Be honest about what you can take on. Learning to say no - to projects you can't take on without working every hour, to timelines that aren't realistic - is a skill and a discipline. Sustainable workloads are not a luxury. They're the only thing that allows good work to continue over the long term.
A reset can be small. Not every recovery involves formal leave. Sometimes it's a day on the sofa. Sometimes it's a boundary around evenings. Give yourself permission for the smaller versions of rest too.
If you're thinking about leaving
For some people, the answer has been stepping away from consultancy work altogether - into local authority roles, nature finance, desk-based positions, ecology-adjacent jobs that restore some balance. The fear of not being able to return is real, but the people who have made that move tend to report the same thing: it was the right decision, and the door stayed open.
Your experience, your contacts, your CPD - none of that disappears. There are many ways to remain connected to the work you care about while rebuilding your capacity to do it.

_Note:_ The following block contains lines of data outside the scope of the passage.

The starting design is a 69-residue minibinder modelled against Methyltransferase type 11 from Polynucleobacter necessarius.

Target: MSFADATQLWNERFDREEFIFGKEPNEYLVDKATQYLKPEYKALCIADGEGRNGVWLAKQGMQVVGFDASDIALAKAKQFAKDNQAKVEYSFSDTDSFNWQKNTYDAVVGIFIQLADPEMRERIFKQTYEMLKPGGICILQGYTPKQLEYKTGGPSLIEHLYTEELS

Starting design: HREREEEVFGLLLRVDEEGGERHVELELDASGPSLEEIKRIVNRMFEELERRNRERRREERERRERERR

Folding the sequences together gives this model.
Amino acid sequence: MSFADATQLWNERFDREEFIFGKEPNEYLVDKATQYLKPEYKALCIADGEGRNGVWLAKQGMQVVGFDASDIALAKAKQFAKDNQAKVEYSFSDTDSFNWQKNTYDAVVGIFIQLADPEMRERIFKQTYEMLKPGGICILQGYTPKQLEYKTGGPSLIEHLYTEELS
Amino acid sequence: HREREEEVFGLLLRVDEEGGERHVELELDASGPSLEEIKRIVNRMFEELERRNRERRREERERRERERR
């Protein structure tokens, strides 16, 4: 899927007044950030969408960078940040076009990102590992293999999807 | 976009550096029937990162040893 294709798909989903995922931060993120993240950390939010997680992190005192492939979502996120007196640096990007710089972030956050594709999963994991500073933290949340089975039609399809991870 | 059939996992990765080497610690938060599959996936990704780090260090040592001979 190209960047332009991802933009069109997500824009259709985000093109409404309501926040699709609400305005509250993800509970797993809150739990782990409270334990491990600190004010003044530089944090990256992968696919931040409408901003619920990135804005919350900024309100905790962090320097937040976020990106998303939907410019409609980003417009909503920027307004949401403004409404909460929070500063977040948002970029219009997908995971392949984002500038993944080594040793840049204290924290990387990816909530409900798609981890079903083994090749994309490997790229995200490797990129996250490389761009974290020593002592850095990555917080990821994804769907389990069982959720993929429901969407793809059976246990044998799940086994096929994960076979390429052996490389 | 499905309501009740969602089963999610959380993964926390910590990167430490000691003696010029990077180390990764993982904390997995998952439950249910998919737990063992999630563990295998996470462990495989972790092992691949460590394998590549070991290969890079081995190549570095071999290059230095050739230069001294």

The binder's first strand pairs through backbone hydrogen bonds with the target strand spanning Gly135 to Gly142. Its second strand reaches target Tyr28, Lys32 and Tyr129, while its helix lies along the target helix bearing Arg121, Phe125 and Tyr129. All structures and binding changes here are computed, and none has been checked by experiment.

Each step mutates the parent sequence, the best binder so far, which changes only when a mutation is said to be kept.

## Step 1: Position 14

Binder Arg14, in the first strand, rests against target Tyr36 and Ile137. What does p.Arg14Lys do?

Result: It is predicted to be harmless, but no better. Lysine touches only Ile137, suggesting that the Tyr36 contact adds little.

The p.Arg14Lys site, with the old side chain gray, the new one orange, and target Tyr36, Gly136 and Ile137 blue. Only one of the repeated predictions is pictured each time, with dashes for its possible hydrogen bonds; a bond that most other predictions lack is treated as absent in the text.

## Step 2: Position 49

And there are roles beyond consultancy worth knowing exist: ranger and warden positions, research roles, species reintroduction projects, LPA and conservation organisation work. The sector is broader than it can feel from inside a busy consultancy team.
Resources worth having
CIEEM - the Chartered Institute of Ecology and Environmental Management - has member wellbeing resources and a professional support network worth exploring if you're a member.

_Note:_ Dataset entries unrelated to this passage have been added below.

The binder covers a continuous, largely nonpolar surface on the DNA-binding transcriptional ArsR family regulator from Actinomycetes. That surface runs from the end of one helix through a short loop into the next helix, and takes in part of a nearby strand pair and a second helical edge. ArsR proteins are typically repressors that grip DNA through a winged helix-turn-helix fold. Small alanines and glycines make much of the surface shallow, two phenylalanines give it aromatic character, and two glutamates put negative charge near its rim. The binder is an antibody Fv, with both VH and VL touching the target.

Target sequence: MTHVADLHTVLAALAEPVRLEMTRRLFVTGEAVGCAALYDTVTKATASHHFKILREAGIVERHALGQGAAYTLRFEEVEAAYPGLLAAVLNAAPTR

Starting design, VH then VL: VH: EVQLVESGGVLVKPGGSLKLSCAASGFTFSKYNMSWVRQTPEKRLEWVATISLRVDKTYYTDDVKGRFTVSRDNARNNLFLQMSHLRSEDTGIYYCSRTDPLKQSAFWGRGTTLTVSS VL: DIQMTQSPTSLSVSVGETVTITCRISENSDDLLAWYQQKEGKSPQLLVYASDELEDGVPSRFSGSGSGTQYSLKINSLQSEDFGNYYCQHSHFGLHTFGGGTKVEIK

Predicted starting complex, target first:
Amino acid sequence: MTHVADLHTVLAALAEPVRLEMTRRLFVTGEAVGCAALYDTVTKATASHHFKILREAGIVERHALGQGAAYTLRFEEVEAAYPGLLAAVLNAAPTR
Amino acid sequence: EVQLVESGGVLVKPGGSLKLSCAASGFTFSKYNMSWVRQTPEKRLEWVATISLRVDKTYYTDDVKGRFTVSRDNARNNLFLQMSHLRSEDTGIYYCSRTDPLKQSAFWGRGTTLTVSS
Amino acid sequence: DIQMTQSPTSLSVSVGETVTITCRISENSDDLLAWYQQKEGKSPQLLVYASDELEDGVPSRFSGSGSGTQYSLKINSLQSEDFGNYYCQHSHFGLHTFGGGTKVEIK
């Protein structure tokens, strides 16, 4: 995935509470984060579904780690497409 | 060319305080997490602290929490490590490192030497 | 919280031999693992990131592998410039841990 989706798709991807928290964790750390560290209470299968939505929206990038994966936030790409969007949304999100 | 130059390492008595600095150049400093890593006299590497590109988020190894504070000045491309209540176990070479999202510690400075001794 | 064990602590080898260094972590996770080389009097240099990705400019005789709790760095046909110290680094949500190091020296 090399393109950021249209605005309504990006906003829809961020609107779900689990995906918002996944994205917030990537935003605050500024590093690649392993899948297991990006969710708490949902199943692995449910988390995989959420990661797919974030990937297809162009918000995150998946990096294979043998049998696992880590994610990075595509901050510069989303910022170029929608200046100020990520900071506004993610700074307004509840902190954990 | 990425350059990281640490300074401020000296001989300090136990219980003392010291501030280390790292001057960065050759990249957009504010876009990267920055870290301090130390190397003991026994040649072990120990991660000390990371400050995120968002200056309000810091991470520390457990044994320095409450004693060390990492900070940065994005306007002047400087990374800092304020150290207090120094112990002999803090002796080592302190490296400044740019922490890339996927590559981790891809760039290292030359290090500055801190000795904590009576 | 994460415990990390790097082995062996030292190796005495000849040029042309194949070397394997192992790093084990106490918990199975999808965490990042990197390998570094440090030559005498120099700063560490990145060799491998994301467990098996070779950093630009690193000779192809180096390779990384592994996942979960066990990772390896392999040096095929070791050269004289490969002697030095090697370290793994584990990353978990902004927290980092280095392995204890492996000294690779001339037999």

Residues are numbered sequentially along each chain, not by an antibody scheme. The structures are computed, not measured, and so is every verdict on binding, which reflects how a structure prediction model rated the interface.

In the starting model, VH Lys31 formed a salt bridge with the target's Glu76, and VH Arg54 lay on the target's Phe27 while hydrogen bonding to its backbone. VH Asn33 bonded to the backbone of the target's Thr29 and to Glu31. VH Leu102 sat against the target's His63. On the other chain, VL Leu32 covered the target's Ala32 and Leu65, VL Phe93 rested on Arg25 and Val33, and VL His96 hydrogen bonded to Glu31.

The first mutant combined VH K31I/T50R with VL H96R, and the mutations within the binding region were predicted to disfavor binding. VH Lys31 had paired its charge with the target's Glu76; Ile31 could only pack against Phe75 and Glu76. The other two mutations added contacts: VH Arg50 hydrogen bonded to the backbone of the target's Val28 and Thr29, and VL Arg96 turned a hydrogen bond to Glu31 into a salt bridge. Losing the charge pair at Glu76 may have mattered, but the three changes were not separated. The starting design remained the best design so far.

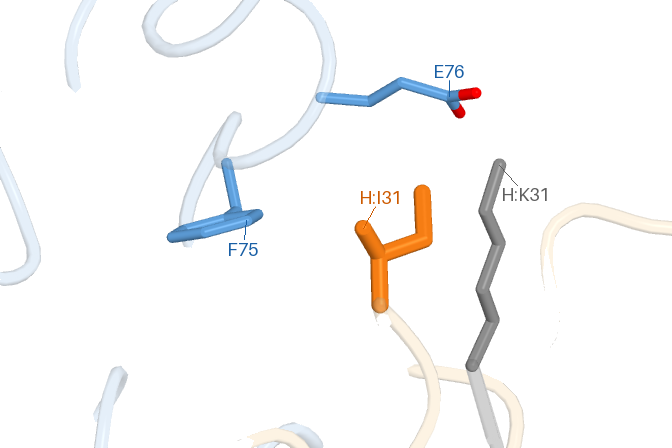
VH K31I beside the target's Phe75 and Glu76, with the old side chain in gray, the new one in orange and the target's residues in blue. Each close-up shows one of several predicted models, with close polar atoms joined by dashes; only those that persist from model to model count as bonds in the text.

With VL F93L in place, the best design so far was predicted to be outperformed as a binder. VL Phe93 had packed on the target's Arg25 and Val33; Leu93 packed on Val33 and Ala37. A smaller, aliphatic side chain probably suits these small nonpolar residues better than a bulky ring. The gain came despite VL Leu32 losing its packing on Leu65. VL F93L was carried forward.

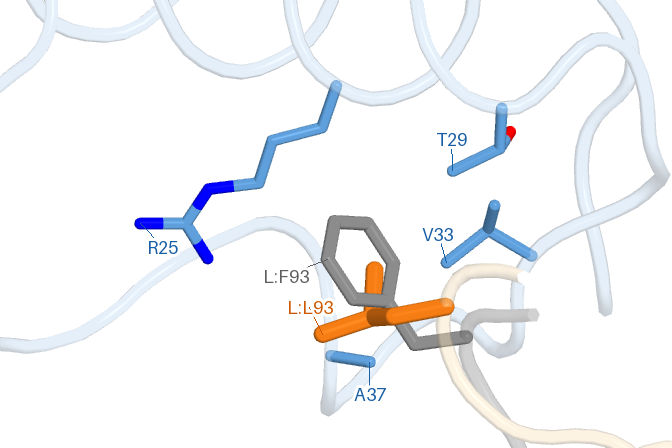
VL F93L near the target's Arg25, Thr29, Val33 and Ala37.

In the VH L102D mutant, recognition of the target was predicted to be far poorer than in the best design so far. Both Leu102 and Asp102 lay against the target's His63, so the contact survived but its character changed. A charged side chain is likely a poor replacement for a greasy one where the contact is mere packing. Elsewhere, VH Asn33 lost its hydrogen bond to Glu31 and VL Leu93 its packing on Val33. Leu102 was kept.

Conservation Careers has published a thoughtful piece on burnout in purpose-driven work, written by someone with lived experience of it. It covers the science of burnout, recovery timelines, and self-compassion in depth — worth reading alongside this one: conservation-careers.com/burnout-in-purpose-driven-work
Books:
- Burnout: The Secret to Unlocking the Stress Cycle — Emily and Amelia Nagoski
- Mindful Self-Compassion for Burnout — Kristin Neff and Christopher Germer
Your GP. This comes up again and again. Burnout is a legitimate health concern, and your doctor can help - both with time off and with referrals to support.
A note from us
We make equipment for ecologists. We know that puts us at the practical end of this conversation, not the emotional one - and we're not going to pretend otherwise.
But the people who use Nightfox equipment are out at midnight doing bat surveys, navigating hedgerows in the dark, giving enormous amounts of themselves to work that most people never see or think about. That matters to us. The work matters. And the people doing it matter.
If you're struggling at the moment: we hope something here is useful. If you're not: perhaps someone you know is, and it might be worth passing on.
If you need to talk to someone, please reach out to your GP, CIEEM, or seek help from one of the many resources listed in the Health and Well-being section of the CIEEM website. You don't have to be at a crisis point to ask for support.